Early conciliation continues to be clarified

As of 6 May 2014, it became compulsory for employees to follow the ACAS early conciliation procedure before being able to pursue a tribunal claim.

In those first two years there have been a number of skirmishes between employers and employees as both sides get to grips with the rules of the scheme.

Three recent judgments have helped to clarify some of the outstanding issues.

Firstly Tanveer v East London Bus and Coach Company Ltd determined how the last date on which proceedings can be issued (following the issue of the Early Conciliation certificate) should be calculated.

If, under the ordinary rules, an employee has less than a month to issue their claim after the issue of the Early Conciliation certificate, the deadline is extended to a date ‘one month after’ the issue of the certificate.

Most of those involved in employment law will be familiar with the ‘less one day’ rule for calculating limitation dates. Under that regime, for example (and ignoring the early conciliation process), an employee who was dismissed on 15 June would have three months, less one day, to submit his unfair dismissal claim (i.e. it would need to be submitted by 14 September).

However, the wording of the Early Conciliation rules is slightly different and seemed to reflect the ‘corresponding date rule’ used in other areas of law.

The Employment Appeal Tribunal confirmed in Tanveer that indeed it is the corresponding date rule that should apply. So if an early certificate were issued on 15 June the employee would have to issue to claim on or before 15 July.

TIC International Ltd v Ali was concerned with the situation where an employee incorrectly names his employer during the early conciliation process.

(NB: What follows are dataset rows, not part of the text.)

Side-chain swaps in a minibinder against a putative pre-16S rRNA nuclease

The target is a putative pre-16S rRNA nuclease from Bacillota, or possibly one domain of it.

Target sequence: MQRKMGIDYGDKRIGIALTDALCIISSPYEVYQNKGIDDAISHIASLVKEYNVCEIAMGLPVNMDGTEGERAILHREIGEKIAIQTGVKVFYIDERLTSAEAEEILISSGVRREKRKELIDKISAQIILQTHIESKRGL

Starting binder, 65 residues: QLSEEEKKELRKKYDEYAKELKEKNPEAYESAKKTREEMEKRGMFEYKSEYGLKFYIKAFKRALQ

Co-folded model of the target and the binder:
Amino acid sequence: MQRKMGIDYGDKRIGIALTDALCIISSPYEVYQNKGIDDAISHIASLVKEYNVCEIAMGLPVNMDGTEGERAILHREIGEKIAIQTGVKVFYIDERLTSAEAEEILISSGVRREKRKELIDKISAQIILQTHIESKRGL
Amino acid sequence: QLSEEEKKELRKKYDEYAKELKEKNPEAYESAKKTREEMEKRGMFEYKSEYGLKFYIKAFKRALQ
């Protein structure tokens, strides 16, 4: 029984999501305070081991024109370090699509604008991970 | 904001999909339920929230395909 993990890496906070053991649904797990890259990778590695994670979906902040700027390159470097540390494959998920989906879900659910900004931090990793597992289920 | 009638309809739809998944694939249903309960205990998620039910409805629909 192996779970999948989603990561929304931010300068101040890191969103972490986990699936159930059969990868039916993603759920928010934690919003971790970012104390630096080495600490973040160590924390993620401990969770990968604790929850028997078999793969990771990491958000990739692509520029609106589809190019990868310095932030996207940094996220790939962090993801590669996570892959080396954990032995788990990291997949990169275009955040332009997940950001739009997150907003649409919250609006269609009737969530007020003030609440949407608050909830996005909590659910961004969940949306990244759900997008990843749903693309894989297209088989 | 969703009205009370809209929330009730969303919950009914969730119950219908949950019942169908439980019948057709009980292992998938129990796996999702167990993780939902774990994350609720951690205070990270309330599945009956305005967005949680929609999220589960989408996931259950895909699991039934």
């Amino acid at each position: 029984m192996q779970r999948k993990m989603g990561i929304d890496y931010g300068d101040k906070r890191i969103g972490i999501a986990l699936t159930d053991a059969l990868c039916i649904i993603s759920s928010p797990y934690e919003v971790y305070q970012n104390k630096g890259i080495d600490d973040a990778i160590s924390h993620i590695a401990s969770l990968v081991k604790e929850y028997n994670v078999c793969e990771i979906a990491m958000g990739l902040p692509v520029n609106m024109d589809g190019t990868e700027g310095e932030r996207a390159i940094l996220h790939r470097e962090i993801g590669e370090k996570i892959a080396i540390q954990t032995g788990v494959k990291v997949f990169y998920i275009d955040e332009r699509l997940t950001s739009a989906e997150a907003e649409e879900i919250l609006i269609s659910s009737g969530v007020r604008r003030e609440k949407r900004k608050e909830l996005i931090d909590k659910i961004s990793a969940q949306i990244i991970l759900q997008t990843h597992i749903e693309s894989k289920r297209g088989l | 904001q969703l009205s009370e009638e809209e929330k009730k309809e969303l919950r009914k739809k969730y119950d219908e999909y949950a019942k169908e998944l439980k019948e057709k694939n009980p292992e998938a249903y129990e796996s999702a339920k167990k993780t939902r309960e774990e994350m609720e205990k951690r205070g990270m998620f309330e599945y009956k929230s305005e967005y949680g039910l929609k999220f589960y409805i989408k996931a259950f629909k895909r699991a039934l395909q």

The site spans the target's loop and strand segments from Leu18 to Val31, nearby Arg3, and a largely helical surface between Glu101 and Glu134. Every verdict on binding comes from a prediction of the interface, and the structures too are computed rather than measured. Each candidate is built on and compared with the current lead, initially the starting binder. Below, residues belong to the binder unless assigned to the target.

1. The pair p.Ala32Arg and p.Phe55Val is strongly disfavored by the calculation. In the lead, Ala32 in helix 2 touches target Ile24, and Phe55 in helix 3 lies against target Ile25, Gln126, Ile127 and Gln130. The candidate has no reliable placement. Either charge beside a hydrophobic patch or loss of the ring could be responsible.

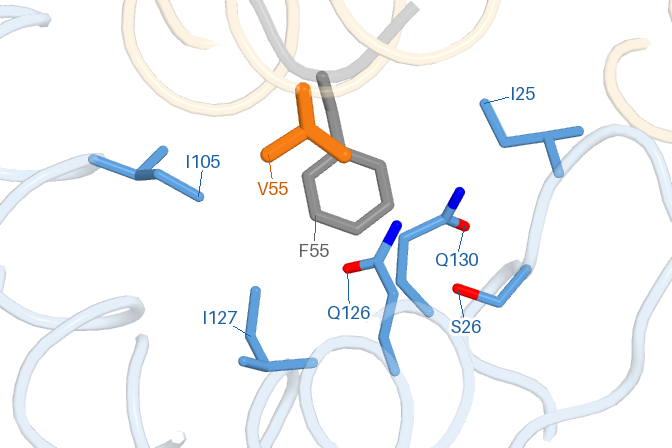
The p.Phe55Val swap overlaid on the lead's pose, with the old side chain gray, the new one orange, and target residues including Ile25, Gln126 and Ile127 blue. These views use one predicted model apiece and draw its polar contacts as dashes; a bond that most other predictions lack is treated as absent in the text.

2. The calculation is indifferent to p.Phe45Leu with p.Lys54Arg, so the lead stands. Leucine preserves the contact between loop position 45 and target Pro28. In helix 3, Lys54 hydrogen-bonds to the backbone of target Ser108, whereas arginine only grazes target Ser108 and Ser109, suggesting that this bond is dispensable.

Can the error be rectified by adding the correct employer as a respondent after claims have been issued, even though this means the early conciliation procedure has not been followed?

The Employment Appeal Tribunal said ‘yes’.

When starting the early conciliation procedure, and in his ET1, the claimant named his employer as ‘Islamic Relief Worldwide’, however that organisation was not his employer. In fact his employer was a company called ‘TIC International’ (which was a wholly owned subsidiary of Islamic Relief Worldwide).

Following its earlier decision in Drake International Systems Ltd & Others v Blue Arrow Ltd, the EAT held that the tribunal retained its discretion to add respondents to existing proceedings and that the early conciliation rules did not exclude that discretion.

Although the exercise of that discretion is not automatic, the cases seem to suggest that the tribunals are taking a permissive approach, so that minor or trivial failures at the early conciliation stage will not necessarily mean the end of a potential claim.

A similarly permissive approach seems to have been adopted in Adams v British Telecommunications Plc. In that case the Claimant had missed the last two digits of the early conciliation certificate number when she filled in her ET1 and by the time the tribunal had notified her of the mistake her limitation period had expired.

Although the EAT confirmed (following Sterling v United Learning Trust) that an ET1 submitted with an incorrect early conciliation number must be rejected; it held that it had not been reasonably practicable for the claimant to have submitted her claim in time and, accordingly, it extended the limitation period.